When I was coming of age—we’re talking senior year of high school here, all throughout college and a fair bit beyond; let’s call this timeframe “the ’90s”—I read numerous magazines specifically for their record reviews: Spin, NME, Rolling Stone, Mojo, Alternative Press, Melody Maker, Magnet…the list goes on. Really. And on, and on. And I would purchase and read each one of these magazines as soon as they hit stands. I would not necessarily head straight for the record reviews, but make no mistake, it was the record reviews I was there for: Everything else was some form of filler.
Today, of course, magazines are almost entirely useless, and that’s doubly true when it comes to their record reviews. With the advent of Amazon, MySpace, Lala, Last.fm, Pandora, iTunes and (especially) file-sharing, consumers are able to listen to much more music than ever before, and are able to get that music much faster and much cheaper.
Therefore, listeners have become increasingly reliant on Web sources—where deadlines are more flexible and space is limitless—for their critical content. The very best example of these sources, in my opinion, is Pitchfork.com, which has become essential daily reading for music snobs. Alongside the dozens of other features they offer, Pitchfork reviews five albums a day, five days a week, for a conservative total of approximately 100 album reviews per month. The site’s writers are sharp, witty, well-versed in their subject matter, and their reviews run from roughly 400 to 1,000 words apiece: much more space than is dedicated for record reviews at any other music publication that I know of. Perhaps most importantly, since the site’s inception in 1996, Pitchfork’s editors have established an exacting, methodical, almost pedantic scoring system for the records they review—a system that can act as an incredibly reliable buyer’s guide, assuming that’s why one reads record reviews.
The other end of the spectrum, though, is the murky world of “citizen journalism.” The Web has democratized criticism, to the extent that, today, anyone who wants to be a critic, can be. And not just a critic, but a critic with a worldwide forum. Like a record? Rate it on Amazon. Write a review. Share your thoughts. Gush. Elaborate. Rant. Speak. Your. Mind. Spelling is optional. Grammar counts for nothing. And a critical background is wholly unnecessary. Perhaps, indeed, it is beside the point.
In fact, according to a recent article in The Wall Street Journal called “On the Internet, Everyone’s a Critic But They’re Not Very Critical,” by Geoffrey A. Fowler and Joseph De Avila, “One of the Web’s little secrets is that when consumers write online reviews, they tend to leave positive ratings: The average grade for things online is about 4.3 stars out of five.”

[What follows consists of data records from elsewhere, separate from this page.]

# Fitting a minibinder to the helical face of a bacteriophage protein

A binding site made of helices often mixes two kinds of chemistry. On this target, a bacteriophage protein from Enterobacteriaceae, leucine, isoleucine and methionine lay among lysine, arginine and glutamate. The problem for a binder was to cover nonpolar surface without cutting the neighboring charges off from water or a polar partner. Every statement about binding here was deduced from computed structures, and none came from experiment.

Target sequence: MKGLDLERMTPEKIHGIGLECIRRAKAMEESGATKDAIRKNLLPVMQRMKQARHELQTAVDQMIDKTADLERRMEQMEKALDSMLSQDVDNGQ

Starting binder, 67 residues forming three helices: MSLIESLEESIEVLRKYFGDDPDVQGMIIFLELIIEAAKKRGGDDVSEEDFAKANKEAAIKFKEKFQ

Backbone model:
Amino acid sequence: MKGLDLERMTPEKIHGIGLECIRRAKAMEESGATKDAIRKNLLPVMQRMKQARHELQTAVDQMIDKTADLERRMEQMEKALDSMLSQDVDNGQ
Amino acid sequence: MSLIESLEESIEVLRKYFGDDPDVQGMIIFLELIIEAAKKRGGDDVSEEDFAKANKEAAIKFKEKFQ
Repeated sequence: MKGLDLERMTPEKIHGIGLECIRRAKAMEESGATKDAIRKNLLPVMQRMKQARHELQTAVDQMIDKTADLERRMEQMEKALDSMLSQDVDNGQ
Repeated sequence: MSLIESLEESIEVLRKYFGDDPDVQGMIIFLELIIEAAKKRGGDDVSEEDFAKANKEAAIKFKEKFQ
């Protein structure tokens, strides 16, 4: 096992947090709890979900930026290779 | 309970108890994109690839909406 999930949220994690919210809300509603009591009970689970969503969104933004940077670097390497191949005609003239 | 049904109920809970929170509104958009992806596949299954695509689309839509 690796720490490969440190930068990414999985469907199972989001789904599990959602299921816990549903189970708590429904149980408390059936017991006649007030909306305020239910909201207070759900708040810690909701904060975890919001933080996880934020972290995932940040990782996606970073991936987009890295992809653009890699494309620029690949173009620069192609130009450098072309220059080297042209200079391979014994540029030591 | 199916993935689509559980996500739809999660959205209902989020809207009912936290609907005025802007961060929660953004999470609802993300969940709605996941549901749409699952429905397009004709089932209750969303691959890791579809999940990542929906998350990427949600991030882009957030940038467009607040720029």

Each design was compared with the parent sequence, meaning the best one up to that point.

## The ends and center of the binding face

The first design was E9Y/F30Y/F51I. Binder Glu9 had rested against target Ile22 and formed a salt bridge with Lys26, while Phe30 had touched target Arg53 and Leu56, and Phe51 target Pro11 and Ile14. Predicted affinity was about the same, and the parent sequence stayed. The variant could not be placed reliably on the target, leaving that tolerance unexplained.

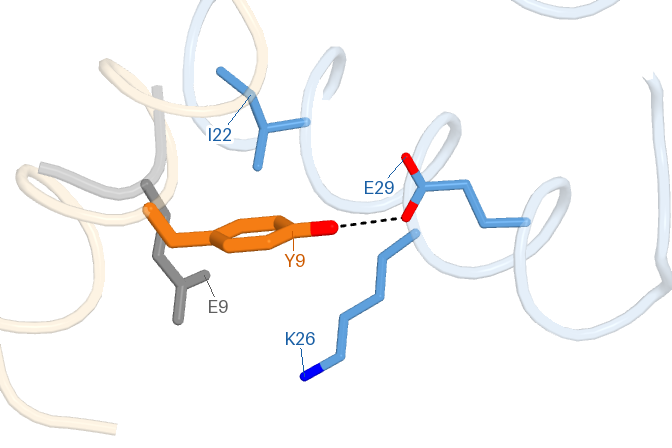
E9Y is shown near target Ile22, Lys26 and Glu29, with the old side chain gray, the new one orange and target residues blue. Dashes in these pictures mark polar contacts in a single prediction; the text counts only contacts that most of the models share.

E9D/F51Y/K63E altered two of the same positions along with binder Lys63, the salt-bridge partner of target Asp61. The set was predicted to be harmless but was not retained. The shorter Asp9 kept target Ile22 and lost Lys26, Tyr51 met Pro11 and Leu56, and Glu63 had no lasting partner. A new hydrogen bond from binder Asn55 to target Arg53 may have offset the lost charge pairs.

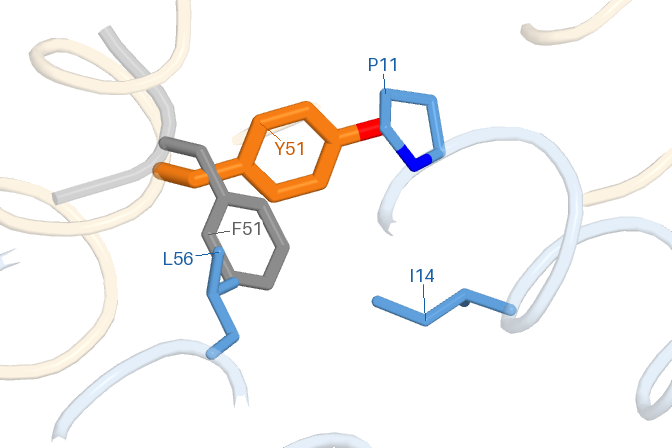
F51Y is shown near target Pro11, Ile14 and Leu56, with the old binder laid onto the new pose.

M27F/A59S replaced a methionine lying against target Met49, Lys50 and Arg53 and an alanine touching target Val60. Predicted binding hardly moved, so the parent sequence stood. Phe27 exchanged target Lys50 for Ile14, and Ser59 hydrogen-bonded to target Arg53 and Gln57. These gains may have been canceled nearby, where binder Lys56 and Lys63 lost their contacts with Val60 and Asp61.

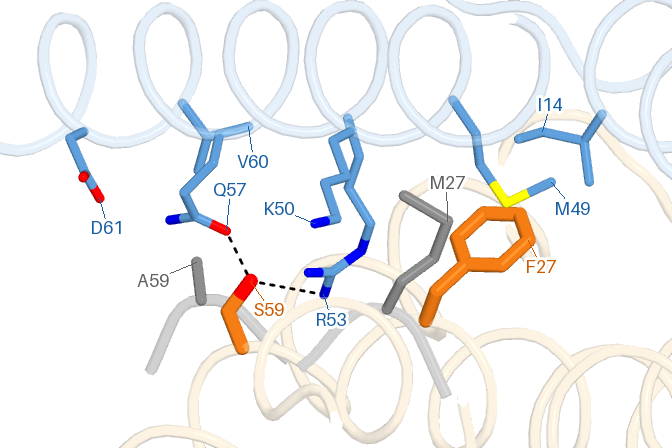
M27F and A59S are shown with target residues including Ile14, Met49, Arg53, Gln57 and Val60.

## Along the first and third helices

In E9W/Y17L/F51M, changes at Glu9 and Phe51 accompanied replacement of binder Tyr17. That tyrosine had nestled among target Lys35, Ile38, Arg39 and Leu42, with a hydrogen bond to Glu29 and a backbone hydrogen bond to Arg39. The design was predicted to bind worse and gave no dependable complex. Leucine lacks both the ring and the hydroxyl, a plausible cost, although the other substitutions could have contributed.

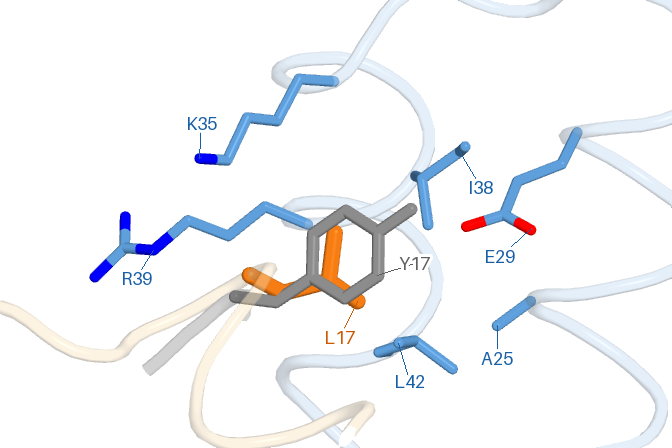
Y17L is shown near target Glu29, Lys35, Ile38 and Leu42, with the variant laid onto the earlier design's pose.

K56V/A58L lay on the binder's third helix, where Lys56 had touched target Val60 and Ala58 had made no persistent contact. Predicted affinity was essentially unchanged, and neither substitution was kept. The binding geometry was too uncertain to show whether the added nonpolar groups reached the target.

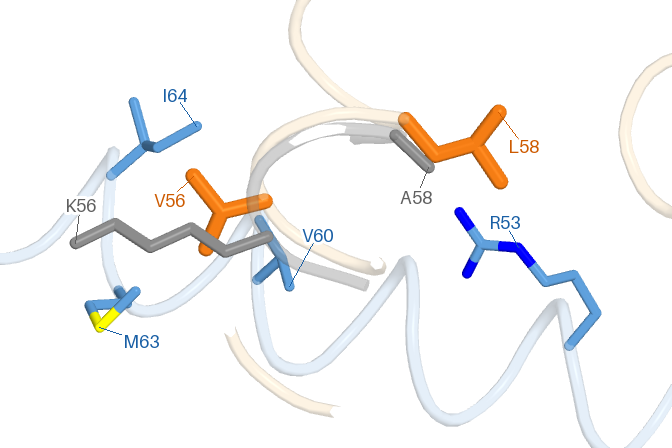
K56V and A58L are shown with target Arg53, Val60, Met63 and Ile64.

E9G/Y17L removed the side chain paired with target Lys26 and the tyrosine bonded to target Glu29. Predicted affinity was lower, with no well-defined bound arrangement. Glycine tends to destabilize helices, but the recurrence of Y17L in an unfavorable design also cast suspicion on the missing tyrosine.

So you know, that is an unusually high score. By contrast, of the approximately 900 records reviewed by Pitchfork since the beginning of 2009, only nine—NINE—have scored that high or higher (“that high” being an 8.6 out of 10, the equivalent of 4.3 out of five, on Pitchfork’s 10.0-point scale). Furthermore, each of those nine—NINE—records has been granted the site’s lofty and influential Best New Music designation. It’s not fair to extrapolate, but just stating the obvious: Using those numbers, the average customer-critic would literally deem just about everything Best New Music. To give another example, on criticism aggregator Metacritic.com, a score of 86 would equate to “universal acclaim,” i.e., the very highest designation offered by the site. And, in a very real sense, that’s what customer online reviews are: universal acclaim.
It goes without saying that this milieu presents a skewed vision of art; however, I’m not sure that’s a bad thing. It used to be that critics acted as gatekeepers, but critics increasingly follow the lead of fans; paid journalists tend to rely on unpaid bloggers to identify exciting new records, new bands, new trends. That’s not to downplay the role of criticism—speaking as a music obsessive, the opinions that matter most to me are the ones I trust, the ones who take this business seriously, who have a reputation, whose ears are well-trained, who know how to write, and who can put into a much larger context an individual piece of work by an individual artist.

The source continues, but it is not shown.